Fourth takes this idea further. Wyatt drums here, but his singing and loopy genious lyrics are gone. The band even got true Engligh jazz pros like Elton Dean and Roy Babbington to transform them from a Zappaesqe band of merry acid eaters to a straight jazz unit.

Which does not mean the cheekiness that made Soft Machine one of rock's most inventive bands ever is gone. With a chromatic romp called "Teeth," and a free form jam entitled "Flecher's Blemish," that English black humor is sublimated, not extinguished. If you look at the song titles and hear the music, the wit is evident.

This is fantastic jazz--the Softs really had little to do with rock by this point. And it is a early 70s "fusion" (I hate that non-descriptive word) at its finest. The electric panios let you know this is from this era. But unlike some early jazz rock overindulgers, Soft Machine stuck with clean sounds and clean structures, using simple lines to open space for improvosation.

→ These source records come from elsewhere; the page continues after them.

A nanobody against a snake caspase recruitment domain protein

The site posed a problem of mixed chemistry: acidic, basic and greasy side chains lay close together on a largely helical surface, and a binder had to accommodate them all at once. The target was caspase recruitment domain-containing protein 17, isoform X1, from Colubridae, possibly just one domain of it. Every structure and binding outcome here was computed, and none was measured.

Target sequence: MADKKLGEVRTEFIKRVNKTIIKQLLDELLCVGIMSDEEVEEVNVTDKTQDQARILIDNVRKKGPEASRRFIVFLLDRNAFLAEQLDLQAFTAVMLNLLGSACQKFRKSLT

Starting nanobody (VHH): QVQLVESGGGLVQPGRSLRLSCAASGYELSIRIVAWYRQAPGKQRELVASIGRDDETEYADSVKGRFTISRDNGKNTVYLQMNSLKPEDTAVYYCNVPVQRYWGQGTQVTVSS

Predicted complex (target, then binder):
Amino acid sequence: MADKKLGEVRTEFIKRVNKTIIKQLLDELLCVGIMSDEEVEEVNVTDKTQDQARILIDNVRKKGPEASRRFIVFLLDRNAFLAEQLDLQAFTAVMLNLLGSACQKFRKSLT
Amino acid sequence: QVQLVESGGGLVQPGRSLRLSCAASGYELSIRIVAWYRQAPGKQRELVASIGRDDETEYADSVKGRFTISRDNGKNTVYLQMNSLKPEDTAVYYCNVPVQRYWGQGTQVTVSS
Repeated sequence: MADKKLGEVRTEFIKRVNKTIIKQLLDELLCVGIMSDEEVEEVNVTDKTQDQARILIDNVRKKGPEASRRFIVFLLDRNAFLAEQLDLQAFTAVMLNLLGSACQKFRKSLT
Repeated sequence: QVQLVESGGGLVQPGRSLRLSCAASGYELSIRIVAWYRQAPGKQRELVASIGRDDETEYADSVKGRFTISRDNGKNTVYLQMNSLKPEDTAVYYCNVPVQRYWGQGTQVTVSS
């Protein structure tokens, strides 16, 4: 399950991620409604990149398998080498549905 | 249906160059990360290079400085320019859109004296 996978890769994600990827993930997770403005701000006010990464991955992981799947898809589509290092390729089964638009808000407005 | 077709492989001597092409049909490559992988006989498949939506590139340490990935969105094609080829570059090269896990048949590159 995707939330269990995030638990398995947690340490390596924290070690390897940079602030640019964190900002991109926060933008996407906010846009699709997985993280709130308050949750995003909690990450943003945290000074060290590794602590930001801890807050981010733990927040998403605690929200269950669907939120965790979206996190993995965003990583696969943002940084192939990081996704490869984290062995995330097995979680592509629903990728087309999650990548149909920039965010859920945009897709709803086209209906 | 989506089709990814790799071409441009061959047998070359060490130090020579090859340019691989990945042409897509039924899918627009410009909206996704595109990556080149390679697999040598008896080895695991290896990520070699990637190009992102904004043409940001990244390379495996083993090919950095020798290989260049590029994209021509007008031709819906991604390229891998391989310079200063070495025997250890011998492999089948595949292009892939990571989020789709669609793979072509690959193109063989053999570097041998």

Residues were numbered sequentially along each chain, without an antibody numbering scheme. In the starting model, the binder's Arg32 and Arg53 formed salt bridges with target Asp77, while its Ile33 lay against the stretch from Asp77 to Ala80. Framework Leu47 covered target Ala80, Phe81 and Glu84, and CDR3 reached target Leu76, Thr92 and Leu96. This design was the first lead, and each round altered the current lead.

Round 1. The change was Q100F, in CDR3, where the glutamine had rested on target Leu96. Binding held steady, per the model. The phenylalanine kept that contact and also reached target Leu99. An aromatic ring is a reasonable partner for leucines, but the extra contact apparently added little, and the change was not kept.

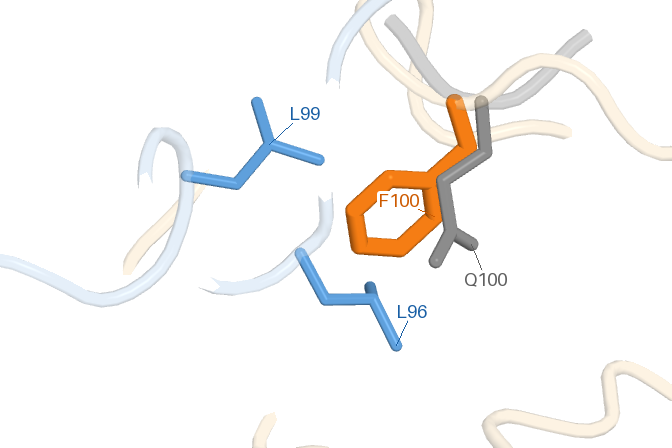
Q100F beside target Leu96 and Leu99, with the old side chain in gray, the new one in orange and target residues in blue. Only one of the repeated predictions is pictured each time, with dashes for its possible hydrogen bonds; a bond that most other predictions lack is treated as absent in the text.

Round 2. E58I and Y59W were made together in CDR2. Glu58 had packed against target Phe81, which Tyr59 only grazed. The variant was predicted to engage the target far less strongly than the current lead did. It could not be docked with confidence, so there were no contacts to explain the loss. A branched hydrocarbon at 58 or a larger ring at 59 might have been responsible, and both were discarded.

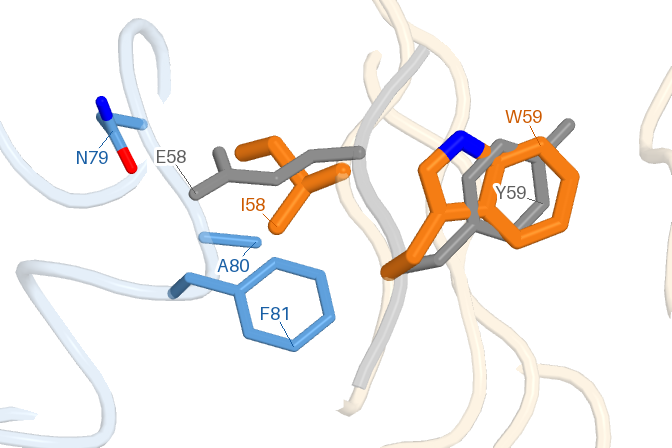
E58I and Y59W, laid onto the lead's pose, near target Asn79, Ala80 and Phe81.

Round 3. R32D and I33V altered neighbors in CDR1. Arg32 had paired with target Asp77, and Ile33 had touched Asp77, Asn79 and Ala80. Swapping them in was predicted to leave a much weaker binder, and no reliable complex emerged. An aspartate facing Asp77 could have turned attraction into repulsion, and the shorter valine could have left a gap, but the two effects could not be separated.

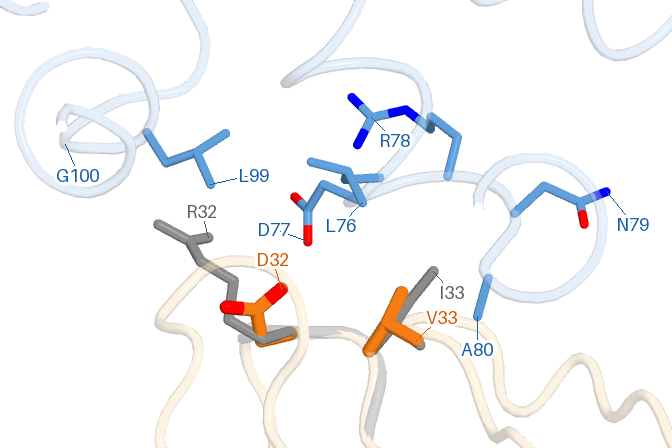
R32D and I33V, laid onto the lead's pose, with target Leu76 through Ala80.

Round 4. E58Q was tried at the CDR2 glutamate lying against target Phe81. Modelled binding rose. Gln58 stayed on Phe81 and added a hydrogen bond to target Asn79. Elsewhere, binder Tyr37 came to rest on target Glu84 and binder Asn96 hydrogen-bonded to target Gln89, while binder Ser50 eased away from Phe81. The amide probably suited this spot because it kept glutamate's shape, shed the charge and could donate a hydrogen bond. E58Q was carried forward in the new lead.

There are no knotty charts used.

Fourth was one of my first records beyond my Beatles/Stones/Kinks childhood, and I almost gave it five starts, because it is a classic for self-referancial reasons.

But objectively, I can't help but feel the Softs lost a little of what made them great when they abandoned the flower-power romp of the first two albums.

Still, for early 70s jazz rock, you cannot do better than this.